Menurut Sutarto (2005), upaya Trinil mengangkat martabat ragam dialek Surabaya menjadi bukti nyata bahwa pengarang yang hidup dalam komunitas budaya tertentu dapat mengekspresikan gagasannya dan pengalaman hidupnya melalui bahasa yang dikuasainya. Trinil dinilai berhasil menepatkan budaya Jawa-Surabaya sebagai ruh dalam puisi-puisinya dan hal itu merupakan lompatan langka karena selama ini Surabaya telah ditampilkan dalam berbagai wajah, baik dalam karya seni maupun dalam cultural events, tetapi belum berhasil menghadirkan ruh Surabaya di dalamnya. Ragam dialek Surabaya dianggap sebagai bahasa yang kasar dan hampir tidak pernah dipilih sebagai bahasa sastra, apalagi puisi sehingga keberanian Trinil tergolong istimewa dalam dunia sastra Jawa.

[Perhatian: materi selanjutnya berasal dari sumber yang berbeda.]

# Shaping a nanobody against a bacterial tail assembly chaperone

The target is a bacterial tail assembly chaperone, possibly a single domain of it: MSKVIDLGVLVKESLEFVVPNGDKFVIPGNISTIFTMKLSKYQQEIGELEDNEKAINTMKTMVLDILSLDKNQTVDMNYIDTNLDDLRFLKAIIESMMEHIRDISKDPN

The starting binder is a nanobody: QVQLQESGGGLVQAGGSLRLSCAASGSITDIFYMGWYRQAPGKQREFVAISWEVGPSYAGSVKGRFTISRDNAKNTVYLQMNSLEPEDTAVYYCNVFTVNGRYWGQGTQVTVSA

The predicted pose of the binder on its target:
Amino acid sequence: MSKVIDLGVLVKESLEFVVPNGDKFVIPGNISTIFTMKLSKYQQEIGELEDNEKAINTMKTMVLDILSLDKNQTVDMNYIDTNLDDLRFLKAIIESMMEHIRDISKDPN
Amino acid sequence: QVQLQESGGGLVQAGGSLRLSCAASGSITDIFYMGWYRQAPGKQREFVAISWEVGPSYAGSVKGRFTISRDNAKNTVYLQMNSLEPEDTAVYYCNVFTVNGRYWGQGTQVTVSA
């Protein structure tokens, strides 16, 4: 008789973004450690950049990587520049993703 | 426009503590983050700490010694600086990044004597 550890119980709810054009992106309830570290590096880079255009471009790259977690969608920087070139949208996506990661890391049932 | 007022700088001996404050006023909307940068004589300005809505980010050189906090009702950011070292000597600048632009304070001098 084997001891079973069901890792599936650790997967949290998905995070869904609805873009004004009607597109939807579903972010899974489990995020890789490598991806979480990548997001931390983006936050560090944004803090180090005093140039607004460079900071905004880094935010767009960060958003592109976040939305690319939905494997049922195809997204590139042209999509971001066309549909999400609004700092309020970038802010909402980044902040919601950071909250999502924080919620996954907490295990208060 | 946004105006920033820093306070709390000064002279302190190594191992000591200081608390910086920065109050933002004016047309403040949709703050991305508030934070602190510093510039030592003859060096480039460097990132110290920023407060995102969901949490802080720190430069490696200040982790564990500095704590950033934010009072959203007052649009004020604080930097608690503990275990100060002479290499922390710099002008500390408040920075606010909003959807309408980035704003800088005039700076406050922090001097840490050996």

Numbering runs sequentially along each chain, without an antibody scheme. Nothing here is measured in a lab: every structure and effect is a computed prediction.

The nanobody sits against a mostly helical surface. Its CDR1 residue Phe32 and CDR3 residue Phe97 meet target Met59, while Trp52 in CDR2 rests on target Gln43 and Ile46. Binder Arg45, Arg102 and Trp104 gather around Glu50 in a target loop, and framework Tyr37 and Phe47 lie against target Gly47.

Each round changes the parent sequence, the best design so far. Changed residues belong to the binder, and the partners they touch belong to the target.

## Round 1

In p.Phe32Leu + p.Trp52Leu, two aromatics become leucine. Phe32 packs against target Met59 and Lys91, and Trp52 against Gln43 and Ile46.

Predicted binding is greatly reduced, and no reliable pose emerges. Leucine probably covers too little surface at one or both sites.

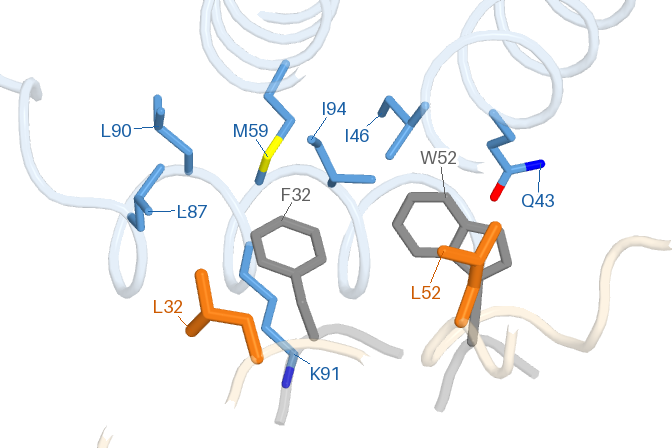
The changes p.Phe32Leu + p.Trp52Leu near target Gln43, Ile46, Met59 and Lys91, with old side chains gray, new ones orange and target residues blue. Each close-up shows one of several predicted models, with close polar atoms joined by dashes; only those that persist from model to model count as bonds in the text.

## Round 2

Menurut Kasiyun (2004), puisi Trinil khas Surabaya karena memiliki rima, mencakup berbagai kata kiasan yang ada di Jawa Timur, dan memakai struktur sastra tradisional, seperti Dandhanggula, Pucung, dan Maskumambang. Kekhasan itu terutama dikarenakan menggunakan bahasa ragam dialek Surabaya dan berisi kritik terhadap kota Surabaya.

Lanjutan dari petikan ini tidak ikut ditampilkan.